Coincidentally or not, our governor, in his infinite wisdom, recently made the announcement that the state would be prosecuting anyone found to be "price gouging" or increasing the price of gas unreasonably during this disruption. "How dare these evil people take advantage of all of us!," the thinking goes. "They should be thrown in jail for increasing the price of gas even more that it already is."

This leads me to ask the question: Which is better, paying about $4.50 per gallon and filling up the tank or paying $3.75 per gallon and not being able to get any? I am sure that local gas station owners want to be good citizens and neighbors. Or perhaps they are just afraid of prosecution. Or perhaps they don't want to be thought of as evil "price gougers."

From what I remember from Economics 101, when a commodity is scarce, the price of the commodity will go up. This causes two things to happen. First, people use less because of the higher price. Second, the higher price encourages the sellers to find more product and increase the supply. The combination of both brings supply and demand back into balance (in this case, gas stations would not run out of gas.)

In time, as more supply is found, or the disruption is corrected, the price returns to the previous level.

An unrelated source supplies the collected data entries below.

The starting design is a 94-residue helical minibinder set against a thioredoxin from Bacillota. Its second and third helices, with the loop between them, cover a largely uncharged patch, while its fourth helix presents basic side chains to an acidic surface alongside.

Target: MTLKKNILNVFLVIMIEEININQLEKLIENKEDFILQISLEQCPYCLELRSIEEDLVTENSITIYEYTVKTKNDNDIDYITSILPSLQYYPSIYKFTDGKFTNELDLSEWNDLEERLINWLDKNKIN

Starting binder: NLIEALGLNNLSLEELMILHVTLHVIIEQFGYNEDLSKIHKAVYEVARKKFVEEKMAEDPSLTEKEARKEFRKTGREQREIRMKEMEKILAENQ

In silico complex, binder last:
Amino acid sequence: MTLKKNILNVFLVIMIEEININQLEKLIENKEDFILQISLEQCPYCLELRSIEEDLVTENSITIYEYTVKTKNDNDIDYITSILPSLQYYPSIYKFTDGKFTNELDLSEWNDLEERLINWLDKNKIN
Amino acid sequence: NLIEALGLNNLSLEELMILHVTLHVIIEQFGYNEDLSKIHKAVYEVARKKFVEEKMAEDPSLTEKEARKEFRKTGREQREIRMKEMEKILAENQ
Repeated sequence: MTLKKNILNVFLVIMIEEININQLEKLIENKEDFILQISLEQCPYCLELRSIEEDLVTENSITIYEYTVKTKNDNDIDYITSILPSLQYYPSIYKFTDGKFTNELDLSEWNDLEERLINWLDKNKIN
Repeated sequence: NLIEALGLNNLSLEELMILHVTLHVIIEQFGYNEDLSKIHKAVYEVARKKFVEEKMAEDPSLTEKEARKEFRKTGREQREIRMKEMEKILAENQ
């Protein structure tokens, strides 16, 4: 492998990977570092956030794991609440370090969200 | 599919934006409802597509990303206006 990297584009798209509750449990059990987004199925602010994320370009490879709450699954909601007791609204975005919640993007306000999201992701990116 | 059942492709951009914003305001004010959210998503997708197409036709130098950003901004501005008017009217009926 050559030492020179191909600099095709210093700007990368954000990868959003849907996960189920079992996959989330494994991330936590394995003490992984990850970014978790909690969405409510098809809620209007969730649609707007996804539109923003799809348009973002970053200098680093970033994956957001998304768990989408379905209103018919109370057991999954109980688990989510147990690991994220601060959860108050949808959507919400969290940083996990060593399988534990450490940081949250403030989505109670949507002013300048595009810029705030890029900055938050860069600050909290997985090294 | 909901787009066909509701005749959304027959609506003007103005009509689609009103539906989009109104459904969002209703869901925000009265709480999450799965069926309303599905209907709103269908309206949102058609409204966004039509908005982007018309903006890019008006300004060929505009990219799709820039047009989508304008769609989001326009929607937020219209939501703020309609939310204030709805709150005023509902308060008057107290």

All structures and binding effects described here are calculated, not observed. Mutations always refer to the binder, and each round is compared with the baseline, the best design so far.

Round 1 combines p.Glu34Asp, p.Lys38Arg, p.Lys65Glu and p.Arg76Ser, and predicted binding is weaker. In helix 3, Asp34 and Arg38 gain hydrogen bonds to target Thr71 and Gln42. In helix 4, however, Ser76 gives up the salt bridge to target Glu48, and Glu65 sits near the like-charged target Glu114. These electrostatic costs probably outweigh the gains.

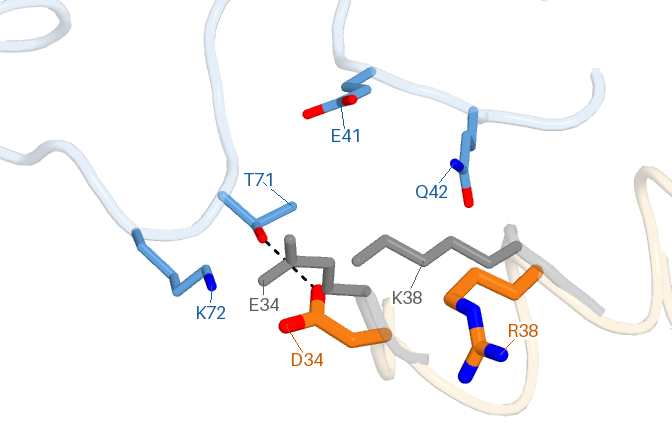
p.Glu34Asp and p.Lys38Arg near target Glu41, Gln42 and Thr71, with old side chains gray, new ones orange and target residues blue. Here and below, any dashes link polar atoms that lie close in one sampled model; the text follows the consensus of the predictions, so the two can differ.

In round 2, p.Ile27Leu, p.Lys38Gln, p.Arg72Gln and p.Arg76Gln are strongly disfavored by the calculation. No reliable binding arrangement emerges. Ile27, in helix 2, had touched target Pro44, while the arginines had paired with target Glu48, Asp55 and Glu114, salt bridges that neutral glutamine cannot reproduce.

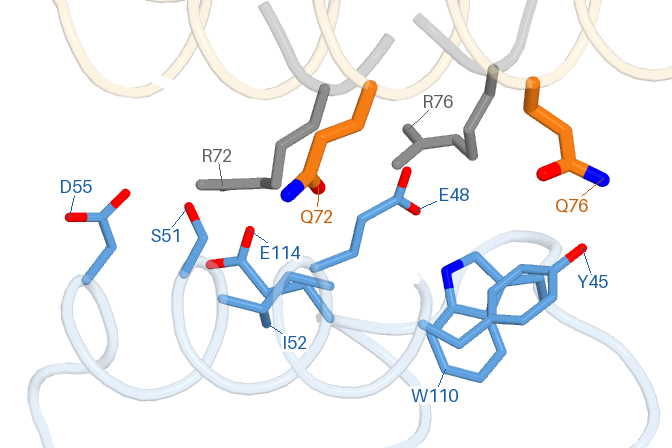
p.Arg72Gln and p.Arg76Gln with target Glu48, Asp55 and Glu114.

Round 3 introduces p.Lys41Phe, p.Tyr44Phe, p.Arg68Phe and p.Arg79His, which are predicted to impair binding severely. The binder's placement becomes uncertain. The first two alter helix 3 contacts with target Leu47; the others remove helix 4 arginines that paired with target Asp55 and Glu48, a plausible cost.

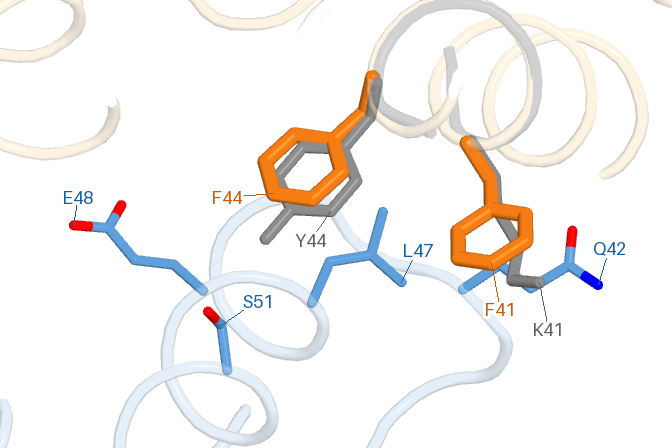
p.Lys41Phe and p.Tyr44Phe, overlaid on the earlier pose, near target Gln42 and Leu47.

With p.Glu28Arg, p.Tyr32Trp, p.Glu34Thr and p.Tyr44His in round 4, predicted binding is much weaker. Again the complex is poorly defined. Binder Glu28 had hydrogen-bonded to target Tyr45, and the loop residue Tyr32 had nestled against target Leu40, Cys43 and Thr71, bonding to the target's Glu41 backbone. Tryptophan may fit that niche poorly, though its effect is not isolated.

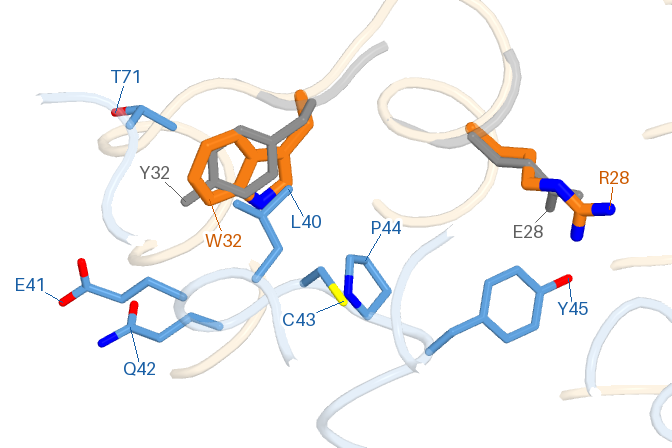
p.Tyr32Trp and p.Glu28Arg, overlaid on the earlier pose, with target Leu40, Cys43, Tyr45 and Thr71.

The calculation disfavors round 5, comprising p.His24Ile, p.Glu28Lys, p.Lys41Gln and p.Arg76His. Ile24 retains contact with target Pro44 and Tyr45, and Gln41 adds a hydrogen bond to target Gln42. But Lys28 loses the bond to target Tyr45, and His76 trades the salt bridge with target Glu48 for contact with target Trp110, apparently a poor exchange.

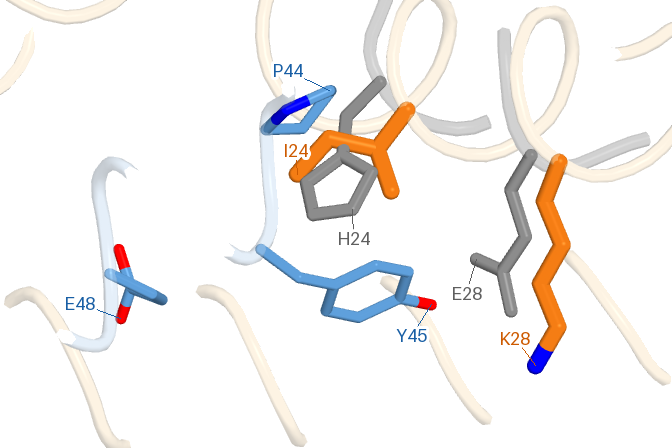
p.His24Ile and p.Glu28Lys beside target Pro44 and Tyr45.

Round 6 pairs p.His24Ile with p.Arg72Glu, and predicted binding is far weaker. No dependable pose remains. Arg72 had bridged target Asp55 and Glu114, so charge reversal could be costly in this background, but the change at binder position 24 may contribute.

Since gas stations are running out of gas, this is not happening. If the price of gas were allowed to go up, as abhorrent as this sounds, all the gas we need would be available.

This current disruption will not last long and we will soon be back to "normal." Six months from now it will have been forgotten.

But this provides us with a textbook example of how basic economics works, which unfortunately does not get taught much anymore.